Exercise prompt: A bare number is the only acceptable answer: how many lines of these entries include "model"?

Provided material:
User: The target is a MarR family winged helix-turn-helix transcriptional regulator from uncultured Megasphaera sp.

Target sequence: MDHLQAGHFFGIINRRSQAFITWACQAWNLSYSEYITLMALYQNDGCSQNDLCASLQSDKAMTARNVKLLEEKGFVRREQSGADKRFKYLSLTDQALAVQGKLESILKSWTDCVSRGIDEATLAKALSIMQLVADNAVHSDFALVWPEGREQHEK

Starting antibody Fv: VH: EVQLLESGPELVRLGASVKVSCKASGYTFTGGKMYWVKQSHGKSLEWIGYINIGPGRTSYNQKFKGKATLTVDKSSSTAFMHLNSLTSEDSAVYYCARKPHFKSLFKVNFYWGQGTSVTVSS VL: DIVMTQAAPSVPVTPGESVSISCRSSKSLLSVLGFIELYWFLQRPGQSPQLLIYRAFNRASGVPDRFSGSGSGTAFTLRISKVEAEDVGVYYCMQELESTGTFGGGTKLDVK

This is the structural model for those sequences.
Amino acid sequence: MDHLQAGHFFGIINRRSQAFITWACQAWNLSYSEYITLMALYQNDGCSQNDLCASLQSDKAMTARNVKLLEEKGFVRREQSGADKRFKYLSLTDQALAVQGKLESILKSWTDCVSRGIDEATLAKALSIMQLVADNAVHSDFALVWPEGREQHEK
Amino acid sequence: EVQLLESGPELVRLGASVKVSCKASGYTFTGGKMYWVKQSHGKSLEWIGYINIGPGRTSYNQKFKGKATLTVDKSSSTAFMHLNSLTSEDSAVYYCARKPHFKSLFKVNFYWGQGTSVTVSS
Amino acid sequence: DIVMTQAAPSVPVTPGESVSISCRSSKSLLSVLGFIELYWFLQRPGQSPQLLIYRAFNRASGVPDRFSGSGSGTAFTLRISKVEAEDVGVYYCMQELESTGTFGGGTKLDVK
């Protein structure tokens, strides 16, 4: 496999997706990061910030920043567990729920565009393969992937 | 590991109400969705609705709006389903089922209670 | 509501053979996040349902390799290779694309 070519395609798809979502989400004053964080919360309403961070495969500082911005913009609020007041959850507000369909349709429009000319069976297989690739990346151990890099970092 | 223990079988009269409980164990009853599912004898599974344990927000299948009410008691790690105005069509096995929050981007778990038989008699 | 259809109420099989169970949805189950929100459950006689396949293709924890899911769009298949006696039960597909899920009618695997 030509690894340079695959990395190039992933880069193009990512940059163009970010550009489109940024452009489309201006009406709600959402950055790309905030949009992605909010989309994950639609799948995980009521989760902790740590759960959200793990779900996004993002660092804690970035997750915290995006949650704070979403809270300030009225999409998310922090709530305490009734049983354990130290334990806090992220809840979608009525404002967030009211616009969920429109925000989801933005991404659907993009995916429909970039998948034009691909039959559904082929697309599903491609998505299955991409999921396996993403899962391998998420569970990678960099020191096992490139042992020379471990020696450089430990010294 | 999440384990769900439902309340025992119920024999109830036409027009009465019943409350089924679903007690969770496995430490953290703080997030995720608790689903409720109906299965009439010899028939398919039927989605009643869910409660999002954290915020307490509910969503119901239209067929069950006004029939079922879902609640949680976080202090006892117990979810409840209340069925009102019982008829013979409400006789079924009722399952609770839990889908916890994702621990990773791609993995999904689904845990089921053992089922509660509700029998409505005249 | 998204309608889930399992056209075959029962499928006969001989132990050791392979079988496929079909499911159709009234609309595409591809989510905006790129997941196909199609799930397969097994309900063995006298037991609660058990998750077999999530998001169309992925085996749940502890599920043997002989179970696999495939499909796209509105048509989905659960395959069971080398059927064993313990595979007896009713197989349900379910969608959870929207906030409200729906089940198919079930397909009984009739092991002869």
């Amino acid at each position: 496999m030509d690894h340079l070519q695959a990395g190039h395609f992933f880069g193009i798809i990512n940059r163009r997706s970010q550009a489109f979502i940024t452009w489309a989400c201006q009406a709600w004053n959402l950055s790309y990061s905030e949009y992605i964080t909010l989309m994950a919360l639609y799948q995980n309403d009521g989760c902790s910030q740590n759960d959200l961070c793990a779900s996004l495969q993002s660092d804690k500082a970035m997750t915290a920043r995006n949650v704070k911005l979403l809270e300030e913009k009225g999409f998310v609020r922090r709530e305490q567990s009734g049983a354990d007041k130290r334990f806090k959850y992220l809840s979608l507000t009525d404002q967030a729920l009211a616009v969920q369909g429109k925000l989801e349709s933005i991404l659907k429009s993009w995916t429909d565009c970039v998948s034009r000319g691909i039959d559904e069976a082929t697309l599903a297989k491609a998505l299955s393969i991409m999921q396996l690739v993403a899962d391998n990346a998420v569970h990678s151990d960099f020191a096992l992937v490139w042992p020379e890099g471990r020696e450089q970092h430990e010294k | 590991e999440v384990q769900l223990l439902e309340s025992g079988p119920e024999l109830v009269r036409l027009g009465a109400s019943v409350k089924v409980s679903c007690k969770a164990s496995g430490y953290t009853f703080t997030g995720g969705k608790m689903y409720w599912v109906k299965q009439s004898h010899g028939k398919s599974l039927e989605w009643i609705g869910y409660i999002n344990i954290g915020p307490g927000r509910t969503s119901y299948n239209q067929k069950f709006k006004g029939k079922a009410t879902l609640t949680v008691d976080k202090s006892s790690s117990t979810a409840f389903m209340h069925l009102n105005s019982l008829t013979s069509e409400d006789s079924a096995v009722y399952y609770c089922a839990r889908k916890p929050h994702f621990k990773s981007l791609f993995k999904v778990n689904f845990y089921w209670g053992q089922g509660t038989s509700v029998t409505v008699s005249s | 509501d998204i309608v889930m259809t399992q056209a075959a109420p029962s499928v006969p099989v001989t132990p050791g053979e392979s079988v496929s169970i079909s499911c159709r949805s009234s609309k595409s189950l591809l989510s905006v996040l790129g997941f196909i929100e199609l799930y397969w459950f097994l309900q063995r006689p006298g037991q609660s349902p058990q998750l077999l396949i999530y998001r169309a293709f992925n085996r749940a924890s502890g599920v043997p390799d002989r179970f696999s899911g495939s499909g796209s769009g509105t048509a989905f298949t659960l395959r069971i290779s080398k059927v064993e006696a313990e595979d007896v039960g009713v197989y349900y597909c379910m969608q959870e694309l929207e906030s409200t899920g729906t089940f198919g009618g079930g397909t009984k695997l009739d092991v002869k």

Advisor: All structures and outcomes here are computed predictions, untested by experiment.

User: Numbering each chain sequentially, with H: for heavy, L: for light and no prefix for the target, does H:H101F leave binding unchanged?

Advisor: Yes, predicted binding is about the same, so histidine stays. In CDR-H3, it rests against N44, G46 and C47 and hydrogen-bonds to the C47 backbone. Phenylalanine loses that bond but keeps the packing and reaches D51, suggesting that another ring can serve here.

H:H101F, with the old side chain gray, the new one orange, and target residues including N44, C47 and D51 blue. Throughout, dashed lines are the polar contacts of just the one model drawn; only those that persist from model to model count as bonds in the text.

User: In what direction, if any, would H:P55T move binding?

Problem solution: 2